A propos de la Chartreuse de Parme, que j’ai eu grand plaisir à relire, je voudrais dire deux mots d’un passage relatif à Milan le 15 mai 1796 (au début du Livre premier), ville dans laquelle « le général Bonaparte fit son entrée à la tête de cette jeune armée qui venait de passer le pont de Lodi, et d’apprendre au monde qu’après tant de siècles César et Alexandre avaient un successeur ». Rien que dans cette phrase on découvre l’admiration qu’avait Beyle pour le génie militaire de Napoléon Bonaparte! En outre cet amoureux de l’Italie ne supportait pas que le duché de Milan, que l’Autriche avait récupéré lors du traité d’Utrecht (1713), fût toujours sous la domination de « Sa Majesté Impériale et Royale » l’empereur d’Autriche et roi de Hongrie, en fait le dernier roi des Romains puisque le Saint-Empire romain germanique fut dissous par François II en 1806. Voilà pourquoi aussi Beyle écrivait, qu’après être plongés dans une nuit profonde, les Lombards « renversèrent leurs statues, et tout à coup ils se trouvèrent inondés de lumière », attitude des peuples trop longtemps soumis.

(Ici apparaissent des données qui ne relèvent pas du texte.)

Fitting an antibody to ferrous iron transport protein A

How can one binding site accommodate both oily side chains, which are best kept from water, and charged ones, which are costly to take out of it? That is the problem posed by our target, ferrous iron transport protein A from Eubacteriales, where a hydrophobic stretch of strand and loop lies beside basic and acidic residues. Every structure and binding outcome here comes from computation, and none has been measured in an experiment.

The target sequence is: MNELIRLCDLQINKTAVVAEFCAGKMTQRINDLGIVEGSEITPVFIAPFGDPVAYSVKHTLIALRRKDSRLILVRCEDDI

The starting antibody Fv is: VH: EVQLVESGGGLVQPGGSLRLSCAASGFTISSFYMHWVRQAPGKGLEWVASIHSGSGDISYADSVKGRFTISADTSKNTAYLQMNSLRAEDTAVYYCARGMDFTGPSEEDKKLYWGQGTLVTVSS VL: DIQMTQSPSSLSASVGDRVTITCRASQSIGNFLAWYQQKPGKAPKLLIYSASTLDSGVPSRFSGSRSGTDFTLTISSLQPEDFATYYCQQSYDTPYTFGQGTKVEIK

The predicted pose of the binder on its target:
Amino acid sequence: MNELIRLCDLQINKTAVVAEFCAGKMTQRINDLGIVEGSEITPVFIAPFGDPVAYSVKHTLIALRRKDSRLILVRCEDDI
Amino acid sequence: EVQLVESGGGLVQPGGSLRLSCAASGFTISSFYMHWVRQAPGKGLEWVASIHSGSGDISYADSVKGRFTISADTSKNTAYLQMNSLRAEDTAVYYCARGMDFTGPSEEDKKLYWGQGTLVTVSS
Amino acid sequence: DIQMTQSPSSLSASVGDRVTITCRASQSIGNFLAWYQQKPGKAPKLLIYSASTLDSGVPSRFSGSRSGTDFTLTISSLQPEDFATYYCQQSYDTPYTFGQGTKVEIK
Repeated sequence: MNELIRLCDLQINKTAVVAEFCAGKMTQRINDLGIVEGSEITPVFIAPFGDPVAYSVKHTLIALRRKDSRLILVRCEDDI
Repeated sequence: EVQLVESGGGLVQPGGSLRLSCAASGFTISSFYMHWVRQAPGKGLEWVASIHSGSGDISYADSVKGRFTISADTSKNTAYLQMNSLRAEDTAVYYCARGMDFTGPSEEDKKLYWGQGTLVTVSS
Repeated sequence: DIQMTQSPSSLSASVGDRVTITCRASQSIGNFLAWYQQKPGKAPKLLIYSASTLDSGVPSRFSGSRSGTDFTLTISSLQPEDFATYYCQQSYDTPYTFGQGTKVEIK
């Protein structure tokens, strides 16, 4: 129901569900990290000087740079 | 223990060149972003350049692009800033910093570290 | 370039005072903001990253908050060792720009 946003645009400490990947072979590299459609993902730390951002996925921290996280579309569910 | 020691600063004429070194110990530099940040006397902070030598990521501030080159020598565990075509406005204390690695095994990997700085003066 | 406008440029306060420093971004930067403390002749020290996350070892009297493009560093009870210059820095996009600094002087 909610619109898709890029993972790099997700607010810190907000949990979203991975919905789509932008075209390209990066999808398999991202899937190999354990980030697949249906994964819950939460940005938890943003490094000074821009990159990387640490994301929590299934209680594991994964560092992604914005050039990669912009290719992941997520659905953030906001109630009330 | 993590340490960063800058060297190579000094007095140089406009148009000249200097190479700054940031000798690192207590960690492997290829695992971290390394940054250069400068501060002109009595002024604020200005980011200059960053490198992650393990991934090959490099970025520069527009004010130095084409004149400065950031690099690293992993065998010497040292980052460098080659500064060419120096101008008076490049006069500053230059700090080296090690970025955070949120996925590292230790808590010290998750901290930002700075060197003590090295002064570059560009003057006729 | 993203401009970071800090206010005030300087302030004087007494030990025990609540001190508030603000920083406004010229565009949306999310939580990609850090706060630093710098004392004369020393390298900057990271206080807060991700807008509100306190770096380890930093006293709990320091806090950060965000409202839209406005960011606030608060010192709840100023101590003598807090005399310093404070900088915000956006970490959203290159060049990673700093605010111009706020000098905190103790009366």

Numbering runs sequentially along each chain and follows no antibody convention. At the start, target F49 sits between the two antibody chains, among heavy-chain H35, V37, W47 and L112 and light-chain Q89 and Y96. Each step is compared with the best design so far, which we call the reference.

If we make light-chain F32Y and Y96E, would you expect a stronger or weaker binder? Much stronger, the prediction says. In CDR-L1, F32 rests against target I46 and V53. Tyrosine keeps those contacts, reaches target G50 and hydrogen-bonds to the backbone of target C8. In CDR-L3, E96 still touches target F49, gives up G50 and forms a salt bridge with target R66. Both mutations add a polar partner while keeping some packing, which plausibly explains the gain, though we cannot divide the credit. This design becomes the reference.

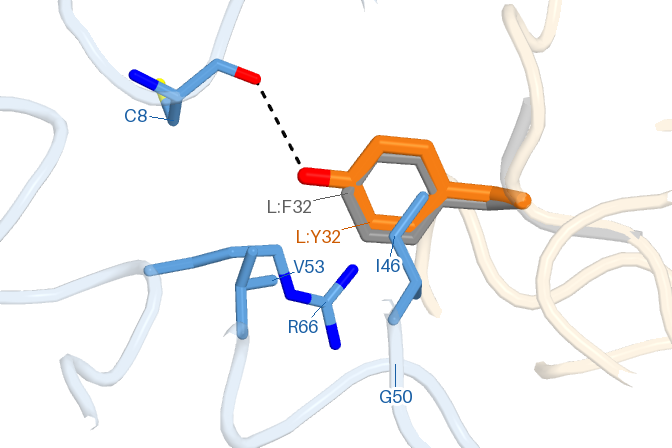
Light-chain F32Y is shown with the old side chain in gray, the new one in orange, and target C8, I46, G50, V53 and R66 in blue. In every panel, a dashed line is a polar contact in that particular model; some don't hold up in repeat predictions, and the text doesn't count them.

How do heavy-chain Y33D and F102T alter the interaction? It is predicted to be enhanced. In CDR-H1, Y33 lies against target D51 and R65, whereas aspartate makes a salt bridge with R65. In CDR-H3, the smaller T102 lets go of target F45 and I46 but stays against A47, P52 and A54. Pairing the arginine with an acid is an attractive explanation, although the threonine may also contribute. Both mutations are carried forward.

Fermons la parenthèse pour noter que cette admiration de Beyle-Stendhal pour Bonaparte, j’ai bien dit Bonaparte et non Napoléon qu’il a fini par considérer comme un tyran, allait tellement loin qu’il écrivit, toujours dans ce morceau, que les soldats avaient souffert « depuis deux ans dans les montagnes du pays de Gênes » parce qu’ils étaient retenus « par de vieux généraux imbéciles ». C’était quand même faire bon marché de ces généraux, parmi lesquels Scherer qui avait participé très jeune à la bataille de Valmy, et qui avait remporté le 23 novembre 1795 la victoire de Loano, avec pour lieutenants des hommes comme Masséna et Sérurier, deux des plus brillants généraux de Napoléon. Cela étant le personnage imaginaire de Beyle parlait en homme qui avait été immédiatement conquis par l’aura et le prestige de Bonaparte. On retrouve d’ailleurs ce contraste entre la description qui est faite du futur empereur et de ses prédécesseurs en Italie, dans les écrits de Stendhal lui-même, Vie de Napoléon (1817-1818) composée à Milan, et Taine dans Les Origines de la France contemporaine - le Régime moderne (1893).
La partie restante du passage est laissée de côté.